245. Casteneda in Beirut

Well I’m going to continue reading: “Monday 30th, Tripoli to Beirut and back to Tripoli. I left home by moonlight. It was cold and clear. Walking fast through the empty streets with my hood up. (I was given a thin coat with a furry hood.) Bus to Beirut, walk to the American Express office, but find it costs twenty-two pounds to renew my expired card so I can cash the folk’s check for fifty dollars. That’s more than a fifth of the check, so I decide not to.

I walk to the American Embassy. There I see the usual nattily dressed employees. Embassies always attract pretty women! Tanks are parked outside the embassy and guards with machine guns make me feel a bit guilty as I walk in.
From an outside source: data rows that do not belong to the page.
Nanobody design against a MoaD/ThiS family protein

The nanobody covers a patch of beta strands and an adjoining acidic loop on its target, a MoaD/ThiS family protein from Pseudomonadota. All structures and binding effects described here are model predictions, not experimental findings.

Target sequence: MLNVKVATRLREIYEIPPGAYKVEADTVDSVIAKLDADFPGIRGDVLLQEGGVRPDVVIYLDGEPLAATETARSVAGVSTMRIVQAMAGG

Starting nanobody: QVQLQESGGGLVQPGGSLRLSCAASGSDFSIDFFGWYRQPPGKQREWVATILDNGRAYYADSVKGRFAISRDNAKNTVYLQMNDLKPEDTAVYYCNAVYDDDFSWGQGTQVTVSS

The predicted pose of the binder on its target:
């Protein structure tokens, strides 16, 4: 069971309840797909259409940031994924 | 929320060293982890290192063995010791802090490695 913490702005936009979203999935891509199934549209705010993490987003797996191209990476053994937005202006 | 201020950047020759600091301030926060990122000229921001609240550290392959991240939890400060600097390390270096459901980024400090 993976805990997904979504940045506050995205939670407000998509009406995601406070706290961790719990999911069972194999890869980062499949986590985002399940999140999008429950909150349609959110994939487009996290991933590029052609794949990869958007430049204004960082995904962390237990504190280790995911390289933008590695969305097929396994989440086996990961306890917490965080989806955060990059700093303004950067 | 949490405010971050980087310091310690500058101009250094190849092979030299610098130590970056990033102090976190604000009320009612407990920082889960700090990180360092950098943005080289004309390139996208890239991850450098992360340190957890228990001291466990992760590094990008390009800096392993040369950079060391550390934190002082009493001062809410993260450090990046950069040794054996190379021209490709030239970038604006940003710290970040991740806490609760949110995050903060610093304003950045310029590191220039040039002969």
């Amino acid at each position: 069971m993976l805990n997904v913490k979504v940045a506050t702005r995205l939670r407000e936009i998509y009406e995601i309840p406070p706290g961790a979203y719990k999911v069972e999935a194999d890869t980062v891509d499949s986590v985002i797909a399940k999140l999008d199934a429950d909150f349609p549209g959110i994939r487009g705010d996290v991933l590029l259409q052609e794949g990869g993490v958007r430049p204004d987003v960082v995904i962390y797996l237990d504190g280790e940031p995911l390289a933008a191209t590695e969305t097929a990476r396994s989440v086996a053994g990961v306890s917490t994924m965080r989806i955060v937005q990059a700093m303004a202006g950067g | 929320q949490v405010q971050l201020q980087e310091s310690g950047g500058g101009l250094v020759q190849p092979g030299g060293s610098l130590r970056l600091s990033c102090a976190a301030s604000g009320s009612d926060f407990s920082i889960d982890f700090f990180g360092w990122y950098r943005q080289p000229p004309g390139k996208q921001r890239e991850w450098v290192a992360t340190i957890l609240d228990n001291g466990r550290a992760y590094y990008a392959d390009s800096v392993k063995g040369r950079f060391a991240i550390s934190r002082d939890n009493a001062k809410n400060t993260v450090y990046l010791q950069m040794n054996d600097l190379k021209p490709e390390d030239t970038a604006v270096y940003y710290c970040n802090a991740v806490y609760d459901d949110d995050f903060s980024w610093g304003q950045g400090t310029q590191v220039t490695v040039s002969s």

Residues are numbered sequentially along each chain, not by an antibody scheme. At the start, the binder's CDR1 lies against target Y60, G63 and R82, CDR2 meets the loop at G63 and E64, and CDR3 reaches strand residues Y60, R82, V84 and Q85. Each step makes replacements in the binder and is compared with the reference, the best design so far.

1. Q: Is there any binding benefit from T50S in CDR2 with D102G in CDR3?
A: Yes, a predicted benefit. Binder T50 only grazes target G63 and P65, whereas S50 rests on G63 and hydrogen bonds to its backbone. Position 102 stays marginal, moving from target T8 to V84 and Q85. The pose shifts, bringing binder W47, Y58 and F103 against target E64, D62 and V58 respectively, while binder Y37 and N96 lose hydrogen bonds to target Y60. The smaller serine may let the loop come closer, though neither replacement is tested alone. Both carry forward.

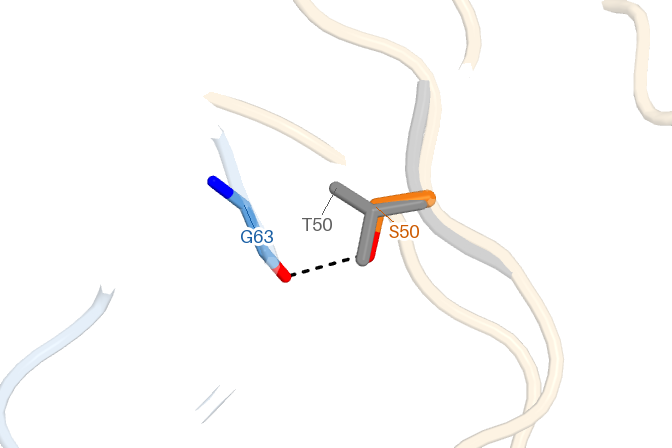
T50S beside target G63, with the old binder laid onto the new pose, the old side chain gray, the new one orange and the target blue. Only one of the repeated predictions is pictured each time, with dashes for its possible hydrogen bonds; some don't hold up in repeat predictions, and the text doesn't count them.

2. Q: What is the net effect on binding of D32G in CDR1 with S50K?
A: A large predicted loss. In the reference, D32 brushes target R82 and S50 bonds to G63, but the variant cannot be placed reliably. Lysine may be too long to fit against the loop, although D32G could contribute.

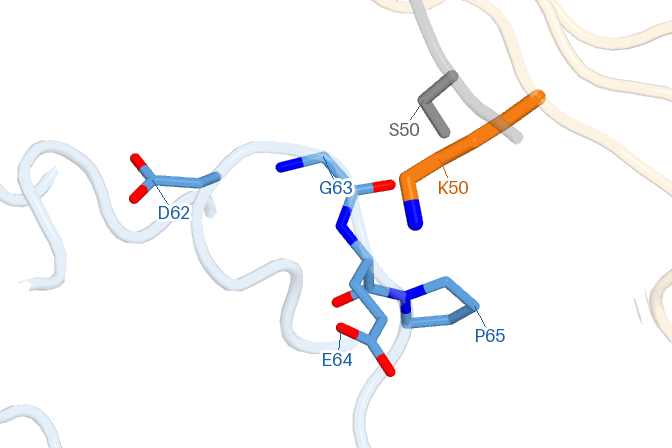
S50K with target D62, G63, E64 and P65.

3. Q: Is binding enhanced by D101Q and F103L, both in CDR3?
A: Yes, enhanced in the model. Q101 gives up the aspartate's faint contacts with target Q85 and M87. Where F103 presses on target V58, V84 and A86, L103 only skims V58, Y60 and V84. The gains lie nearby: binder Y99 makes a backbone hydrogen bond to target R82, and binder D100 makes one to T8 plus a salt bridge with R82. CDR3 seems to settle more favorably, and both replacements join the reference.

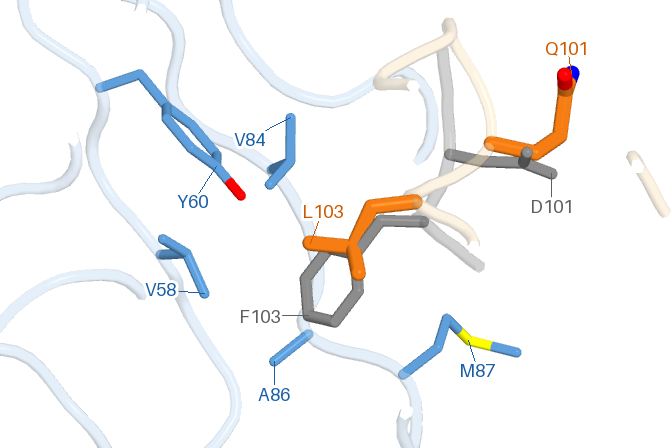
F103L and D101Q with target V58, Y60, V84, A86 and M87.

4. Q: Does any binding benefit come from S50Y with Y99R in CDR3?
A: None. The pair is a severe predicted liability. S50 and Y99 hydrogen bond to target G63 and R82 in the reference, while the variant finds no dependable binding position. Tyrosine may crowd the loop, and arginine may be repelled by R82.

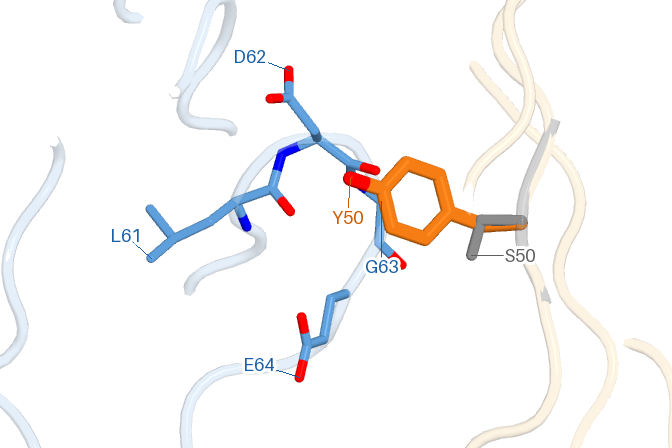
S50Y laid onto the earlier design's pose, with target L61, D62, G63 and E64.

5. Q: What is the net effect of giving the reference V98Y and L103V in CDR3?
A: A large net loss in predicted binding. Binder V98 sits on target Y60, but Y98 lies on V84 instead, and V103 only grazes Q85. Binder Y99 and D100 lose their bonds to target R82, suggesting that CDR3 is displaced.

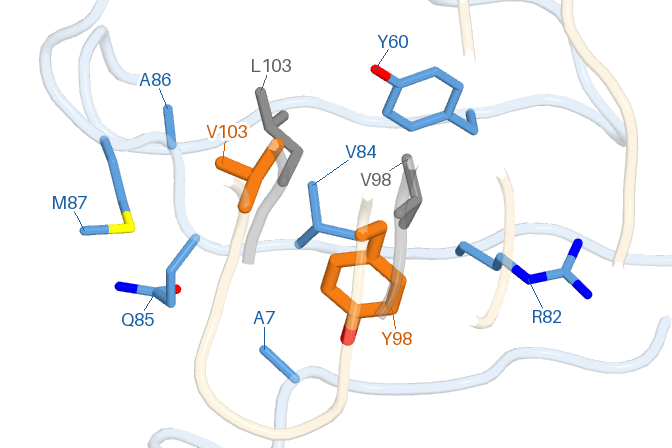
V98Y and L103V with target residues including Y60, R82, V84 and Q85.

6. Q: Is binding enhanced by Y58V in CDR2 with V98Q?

Honest guys, there’s nothing in my bag but a travel-worn camera, some “Kleenex” and a broken wristwatch. All the doors lock both ways. I get a visitor’s pass and am escorted to the counselor’s waiting room where I read a little of Carlos Castaneda’s new book: “Tales of Power”, which is excerpted in “Harper’s Magazine”, September 1974 edition.

Castaneda talks about “looking at your hands” in your dreams and I think he is on to a clue to directing your dreams. I have tried to “look at my hands” in my dreams, but he is right about the difficulty of doing it. Shortly after looking at my own hands, my mind tricks me awake.